Here's my attempt
ln ( 2 - 5x ) > 2
= ln 2 - ln 5x > 2
= - ln 5x > 2 - ln 2
= x < (2- ln 2) / -ln 5
Is there a way I can simplify this even more guys. thanks for all your help so far
Have a look at that line I've bolded. Perhaps have a look at your logarithm rules again, and see if you can see what you have done wrong. The answer the book has is infact correct.
Your answer is correct now. It is exactly the same as the books answer, but they have just multiplied both the top and bottom of the fraction by -1, just to make it look a bit neater.

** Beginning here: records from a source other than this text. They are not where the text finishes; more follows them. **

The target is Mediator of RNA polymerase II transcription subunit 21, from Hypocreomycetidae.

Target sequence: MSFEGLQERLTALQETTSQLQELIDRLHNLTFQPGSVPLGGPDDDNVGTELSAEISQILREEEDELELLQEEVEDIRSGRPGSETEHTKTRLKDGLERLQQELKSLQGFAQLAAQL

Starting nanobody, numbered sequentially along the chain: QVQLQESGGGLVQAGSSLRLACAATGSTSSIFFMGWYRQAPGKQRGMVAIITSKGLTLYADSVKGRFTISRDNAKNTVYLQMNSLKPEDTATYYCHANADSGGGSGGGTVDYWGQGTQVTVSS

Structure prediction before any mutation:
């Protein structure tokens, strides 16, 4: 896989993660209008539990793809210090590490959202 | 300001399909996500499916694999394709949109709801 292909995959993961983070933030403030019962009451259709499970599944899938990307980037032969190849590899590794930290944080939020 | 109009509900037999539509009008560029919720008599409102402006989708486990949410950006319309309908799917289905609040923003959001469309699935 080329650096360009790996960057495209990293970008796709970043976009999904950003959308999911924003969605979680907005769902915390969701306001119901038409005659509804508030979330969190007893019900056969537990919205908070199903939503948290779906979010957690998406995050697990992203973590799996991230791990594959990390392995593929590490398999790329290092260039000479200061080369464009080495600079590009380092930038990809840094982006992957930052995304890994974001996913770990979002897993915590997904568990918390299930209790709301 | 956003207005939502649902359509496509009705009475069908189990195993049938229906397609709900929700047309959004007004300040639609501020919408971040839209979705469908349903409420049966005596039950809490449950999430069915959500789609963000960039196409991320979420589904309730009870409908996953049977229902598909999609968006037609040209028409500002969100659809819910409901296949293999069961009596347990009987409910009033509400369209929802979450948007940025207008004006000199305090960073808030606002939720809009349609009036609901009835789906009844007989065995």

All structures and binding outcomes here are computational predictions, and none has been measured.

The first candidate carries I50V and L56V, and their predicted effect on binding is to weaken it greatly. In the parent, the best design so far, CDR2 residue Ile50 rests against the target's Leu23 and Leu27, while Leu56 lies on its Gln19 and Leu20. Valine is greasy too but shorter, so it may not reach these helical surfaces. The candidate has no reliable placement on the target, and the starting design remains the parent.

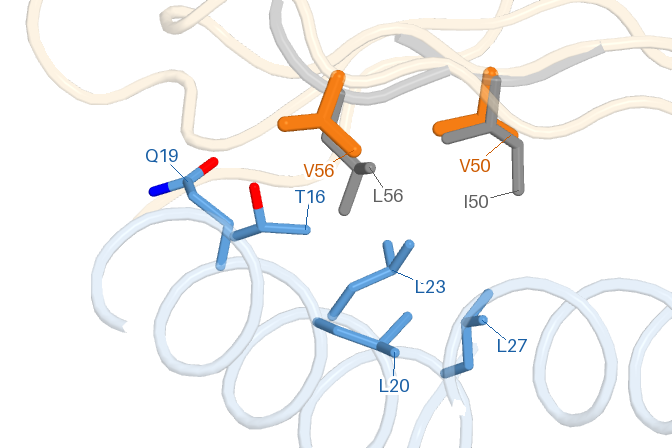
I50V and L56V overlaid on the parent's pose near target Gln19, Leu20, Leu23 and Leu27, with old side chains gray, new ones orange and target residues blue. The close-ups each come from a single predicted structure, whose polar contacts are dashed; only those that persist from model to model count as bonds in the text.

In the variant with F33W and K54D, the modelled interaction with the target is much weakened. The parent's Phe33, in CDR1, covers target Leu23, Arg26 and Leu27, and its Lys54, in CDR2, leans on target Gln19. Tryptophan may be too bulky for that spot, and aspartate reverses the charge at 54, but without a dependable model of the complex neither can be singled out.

You're correct sir, but I still can't get my greater than or less than sign to match up. I'm mulitplying top and bottom by -1 so that's twice making my < sign stay the same. Thanks for over looking my work my kind sir, but just missing one part of the puzzle : )
Oh sorry didnt even realize you had the inequality sign the wrong way around. How did you you go from ln (2-5x) > 2 to e^2 > 2- 5x? It seems you have got the inequality sign the wrong way round here.
If ln (2-5x) > 2, then that should imply that 2-5x > e^2, not the other way around.
You went from ln (2-5x) > 2 to e^2 > 2-5x. All I am saying is that you got the inequality sign the wrong way around in that first step.
All good up until (x - 5 ) ( x + 1 ) >= 0.
What we are essentially saying there is that the product of two numbers (x-5) and (x+1) is positive. That means they must be the same sign; either both positive, or both negative.
Lets look at the case where they are both positive:
x-5>0 Therefore x>5
x+1>0 Therefore x>-1
We need when they are BOTH positive, so that only occurs when x>5.
If you do the same and find when they are BOTH negative, you will see that x<-1.
Does that make sense to you?
danago, Thank you so much! yes that does make sense to me, because a positive times a positive equals a positive and a negative times a negative is a positive. I see why that would be a solutkion
Is there anyway I can repay you for all your help?